WHAT IS REQUIRED: Each line in the records below, from the one that contains "How do they meet?" to the one that contains "Scientist: And p.Ile58Leu alone?", should be reproduced exactly, the first and last included.

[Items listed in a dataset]
#####
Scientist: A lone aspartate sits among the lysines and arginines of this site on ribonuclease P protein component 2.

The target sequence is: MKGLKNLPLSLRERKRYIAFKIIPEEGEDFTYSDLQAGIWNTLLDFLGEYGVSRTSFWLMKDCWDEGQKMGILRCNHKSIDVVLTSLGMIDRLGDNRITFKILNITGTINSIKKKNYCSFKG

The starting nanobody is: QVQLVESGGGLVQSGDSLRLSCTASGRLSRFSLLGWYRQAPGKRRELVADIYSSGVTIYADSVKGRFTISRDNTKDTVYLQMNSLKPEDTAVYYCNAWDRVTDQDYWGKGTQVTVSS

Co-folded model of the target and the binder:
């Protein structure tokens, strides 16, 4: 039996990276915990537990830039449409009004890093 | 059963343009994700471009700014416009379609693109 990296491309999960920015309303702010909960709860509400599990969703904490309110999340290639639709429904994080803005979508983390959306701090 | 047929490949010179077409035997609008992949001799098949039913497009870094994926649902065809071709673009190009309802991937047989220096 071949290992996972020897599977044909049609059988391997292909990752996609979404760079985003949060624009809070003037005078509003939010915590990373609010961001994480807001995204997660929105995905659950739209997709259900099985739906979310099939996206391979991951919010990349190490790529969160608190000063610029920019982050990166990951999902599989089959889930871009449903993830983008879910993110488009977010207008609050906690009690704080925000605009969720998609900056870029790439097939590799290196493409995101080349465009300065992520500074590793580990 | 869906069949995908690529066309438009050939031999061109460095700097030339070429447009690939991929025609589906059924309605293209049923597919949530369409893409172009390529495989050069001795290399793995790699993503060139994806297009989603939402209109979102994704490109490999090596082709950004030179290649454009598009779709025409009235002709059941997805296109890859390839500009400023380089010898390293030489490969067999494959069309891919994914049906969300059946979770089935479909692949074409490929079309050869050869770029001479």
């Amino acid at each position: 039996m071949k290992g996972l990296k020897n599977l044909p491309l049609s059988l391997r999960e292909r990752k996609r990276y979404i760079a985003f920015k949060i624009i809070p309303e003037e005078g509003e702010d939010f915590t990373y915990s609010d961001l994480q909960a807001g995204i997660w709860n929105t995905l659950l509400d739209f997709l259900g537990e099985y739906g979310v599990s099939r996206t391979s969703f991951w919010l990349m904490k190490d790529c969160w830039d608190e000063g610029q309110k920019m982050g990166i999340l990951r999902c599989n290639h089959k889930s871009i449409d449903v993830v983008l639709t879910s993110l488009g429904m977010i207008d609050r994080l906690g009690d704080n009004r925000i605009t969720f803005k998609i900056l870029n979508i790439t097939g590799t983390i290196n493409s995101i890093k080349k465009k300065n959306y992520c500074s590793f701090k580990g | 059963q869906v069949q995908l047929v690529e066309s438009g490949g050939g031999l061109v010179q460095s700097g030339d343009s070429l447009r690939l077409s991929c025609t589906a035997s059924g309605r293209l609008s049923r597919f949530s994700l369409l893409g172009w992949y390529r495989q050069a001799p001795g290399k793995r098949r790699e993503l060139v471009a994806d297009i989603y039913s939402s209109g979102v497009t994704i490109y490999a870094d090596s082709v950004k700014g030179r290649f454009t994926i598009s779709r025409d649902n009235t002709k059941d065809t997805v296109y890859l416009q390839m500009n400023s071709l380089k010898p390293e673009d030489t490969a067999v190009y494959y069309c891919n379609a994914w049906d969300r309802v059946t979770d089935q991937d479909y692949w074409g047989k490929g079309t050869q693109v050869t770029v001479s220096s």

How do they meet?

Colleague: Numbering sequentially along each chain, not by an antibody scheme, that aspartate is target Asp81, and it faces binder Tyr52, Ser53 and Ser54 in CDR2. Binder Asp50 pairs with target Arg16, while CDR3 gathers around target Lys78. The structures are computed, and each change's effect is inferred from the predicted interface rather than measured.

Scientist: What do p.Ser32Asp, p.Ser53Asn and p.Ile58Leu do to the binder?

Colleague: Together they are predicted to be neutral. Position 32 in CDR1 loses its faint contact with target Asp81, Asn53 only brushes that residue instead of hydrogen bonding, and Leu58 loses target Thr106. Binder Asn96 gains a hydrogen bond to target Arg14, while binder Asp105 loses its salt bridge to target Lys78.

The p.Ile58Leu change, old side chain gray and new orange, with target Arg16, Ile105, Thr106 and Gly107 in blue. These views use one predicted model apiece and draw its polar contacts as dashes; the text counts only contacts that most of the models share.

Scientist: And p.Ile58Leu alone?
#####
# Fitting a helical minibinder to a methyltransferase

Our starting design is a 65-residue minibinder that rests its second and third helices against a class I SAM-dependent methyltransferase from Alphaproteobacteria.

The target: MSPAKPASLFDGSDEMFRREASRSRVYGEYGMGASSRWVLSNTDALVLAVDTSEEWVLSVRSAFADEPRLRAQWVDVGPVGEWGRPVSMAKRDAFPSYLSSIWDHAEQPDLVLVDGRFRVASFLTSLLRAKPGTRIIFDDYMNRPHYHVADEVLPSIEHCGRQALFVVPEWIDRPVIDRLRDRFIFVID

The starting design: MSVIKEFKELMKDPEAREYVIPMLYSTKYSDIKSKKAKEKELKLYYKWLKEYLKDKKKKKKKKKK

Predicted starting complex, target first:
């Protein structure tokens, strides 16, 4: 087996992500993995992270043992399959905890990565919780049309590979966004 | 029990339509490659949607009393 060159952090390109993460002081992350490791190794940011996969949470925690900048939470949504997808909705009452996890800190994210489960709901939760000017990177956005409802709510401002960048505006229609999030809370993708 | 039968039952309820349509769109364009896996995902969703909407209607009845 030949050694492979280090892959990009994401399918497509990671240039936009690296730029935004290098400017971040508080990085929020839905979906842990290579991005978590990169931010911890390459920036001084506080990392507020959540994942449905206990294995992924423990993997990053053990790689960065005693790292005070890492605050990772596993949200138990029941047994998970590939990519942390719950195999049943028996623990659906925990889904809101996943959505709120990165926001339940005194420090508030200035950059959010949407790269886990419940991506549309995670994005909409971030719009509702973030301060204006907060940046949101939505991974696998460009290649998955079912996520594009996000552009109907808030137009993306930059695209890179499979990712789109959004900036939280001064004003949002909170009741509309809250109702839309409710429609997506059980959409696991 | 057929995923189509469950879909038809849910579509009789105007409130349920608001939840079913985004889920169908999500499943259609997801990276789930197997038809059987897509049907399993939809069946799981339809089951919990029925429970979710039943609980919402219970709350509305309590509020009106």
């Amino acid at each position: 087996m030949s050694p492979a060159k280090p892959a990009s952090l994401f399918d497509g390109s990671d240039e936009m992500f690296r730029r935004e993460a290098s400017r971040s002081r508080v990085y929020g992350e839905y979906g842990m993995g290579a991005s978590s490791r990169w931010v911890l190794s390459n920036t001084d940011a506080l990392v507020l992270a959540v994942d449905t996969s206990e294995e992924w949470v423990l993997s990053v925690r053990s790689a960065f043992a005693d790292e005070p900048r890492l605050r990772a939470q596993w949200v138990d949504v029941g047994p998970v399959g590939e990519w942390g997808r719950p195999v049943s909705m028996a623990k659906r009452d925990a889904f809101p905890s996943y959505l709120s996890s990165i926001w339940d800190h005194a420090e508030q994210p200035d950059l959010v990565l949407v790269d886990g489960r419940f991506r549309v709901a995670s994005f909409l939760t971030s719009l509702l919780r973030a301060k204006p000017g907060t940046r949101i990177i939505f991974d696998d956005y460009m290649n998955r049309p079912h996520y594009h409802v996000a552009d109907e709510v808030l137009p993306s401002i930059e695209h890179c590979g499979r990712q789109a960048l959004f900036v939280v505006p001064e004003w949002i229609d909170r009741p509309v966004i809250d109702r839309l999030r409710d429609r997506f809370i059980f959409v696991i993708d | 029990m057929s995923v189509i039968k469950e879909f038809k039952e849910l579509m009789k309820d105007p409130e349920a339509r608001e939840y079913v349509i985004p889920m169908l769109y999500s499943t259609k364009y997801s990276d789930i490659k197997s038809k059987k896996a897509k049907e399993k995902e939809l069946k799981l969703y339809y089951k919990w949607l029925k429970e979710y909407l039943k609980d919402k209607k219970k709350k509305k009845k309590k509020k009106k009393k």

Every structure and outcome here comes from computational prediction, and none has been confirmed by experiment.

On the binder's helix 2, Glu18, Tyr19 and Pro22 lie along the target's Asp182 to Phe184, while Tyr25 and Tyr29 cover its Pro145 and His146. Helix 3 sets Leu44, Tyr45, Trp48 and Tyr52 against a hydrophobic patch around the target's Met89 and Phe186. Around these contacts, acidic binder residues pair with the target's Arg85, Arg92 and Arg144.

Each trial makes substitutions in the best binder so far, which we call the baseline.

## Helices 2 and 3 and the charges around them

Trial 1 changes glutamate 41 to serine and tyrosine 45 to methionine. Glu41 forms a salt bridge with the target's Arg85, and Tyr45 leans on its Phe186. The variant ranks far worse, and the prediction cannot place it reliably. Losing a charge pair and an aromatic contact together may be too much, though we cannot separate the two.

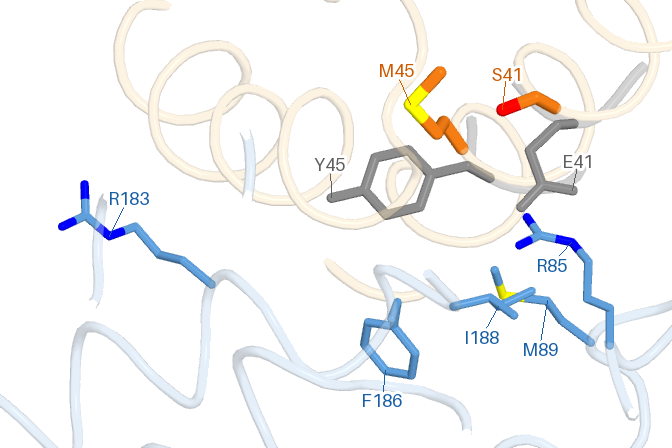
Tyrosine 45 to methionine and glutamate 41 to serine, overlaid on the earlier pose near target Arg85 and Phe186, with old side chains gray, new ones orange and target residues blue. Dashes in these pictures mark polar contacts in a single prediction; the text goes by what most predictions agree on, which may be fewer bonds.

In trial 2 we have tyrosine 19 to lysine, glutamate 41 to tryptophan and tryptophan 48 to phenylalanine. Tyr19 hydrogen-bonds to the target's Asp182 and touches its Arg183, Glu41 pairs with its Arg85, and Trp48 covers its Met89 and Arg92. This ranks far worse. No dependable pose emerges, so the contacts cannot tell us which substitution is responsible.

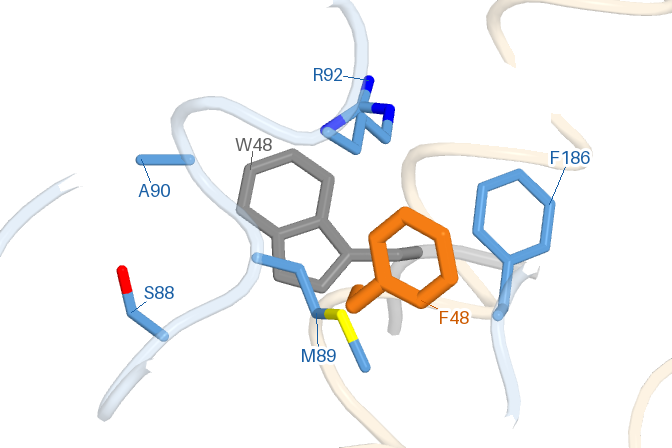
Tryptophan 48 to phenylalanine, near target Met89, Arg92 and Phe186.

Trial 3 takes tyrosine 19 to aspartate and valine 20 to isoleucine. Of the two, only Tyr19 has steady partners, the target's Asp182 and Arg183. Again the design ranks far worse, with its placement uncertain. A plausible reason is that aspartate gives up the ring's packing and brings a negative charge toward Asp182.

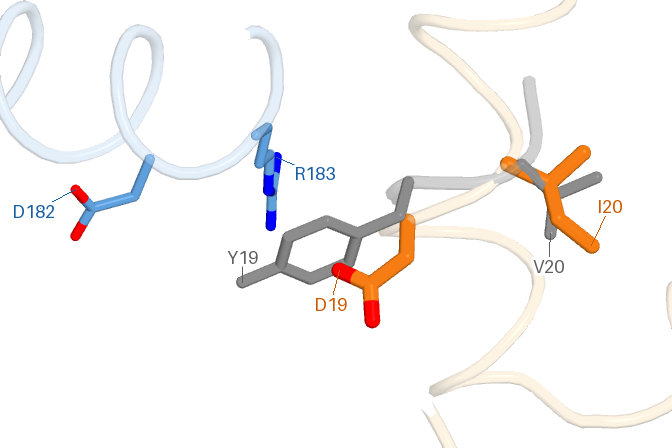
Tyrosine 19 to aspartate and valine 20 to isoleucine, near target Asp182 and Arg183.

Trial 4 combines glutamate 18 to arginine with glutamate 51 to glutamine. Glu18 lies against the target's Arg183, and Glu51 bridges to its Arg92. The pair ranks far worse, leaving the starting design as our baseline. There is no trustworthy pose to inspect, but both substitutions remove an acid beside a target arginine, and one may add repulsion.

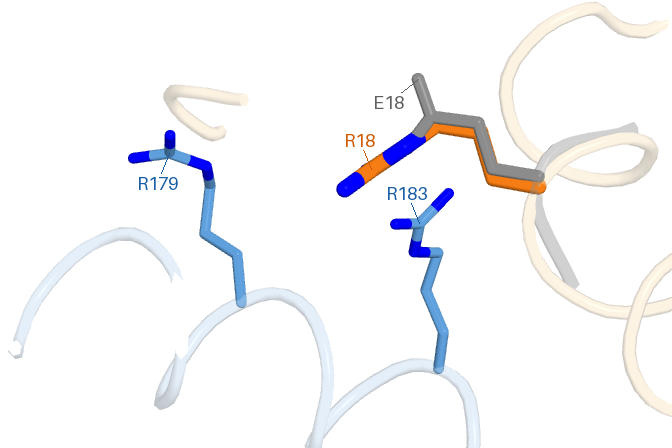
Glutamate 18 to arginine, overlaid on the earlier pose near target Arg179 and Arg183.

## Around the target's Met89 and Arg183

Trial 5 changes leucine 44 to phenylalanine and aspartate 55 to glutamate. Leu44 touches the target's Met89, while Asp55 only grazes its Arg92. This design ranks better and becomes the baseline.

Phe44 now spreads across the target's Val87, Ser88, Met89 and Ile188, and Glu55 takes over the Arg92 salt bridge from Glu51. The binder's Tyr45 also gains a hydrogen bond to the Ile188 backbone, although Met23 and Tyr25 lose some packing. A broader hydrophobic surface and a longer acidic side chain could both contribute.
#####
RESPONSE BELOW:
How do they meet?

Colleague: Numbering sequentially along each chain, not by an antibody scheme, that aspartate is target Asp81, and it faces binder Tyr52, Ser53 and Ser54 in CDR2. Binder Asp50 pairs with target Arg16, while CDR3 gathers around target Lys78. The structures are computed, and each change's effect is inferred from the predicted interface rather than measured.

Scientist: What do p.Ser32Asp, p.Ser53Asn and p.Ile58Leu do to the binder?

Colleague: Together they are predicted to be neutral. Position 32 in CDR1 loses its faint contact with target Asp81, Asn53 only brushes that residue instead of hydrogen bonding, and Leu58 loses target Thr106. Binder Asn96 gains a hydrogen bond to target Arg14, while binder Asp105 loses its salt bridge to target Lys78.

The p.Ile58Leu change, old side chain gray and new orange, with target Arg16, Ile105, Thr106 and Gly107 in blue. These views use one predicted model apiece and draw its polar contacts as dashes; the text counts only contacts that most of the models share.

Scientist: And p.Ile58Leu alone?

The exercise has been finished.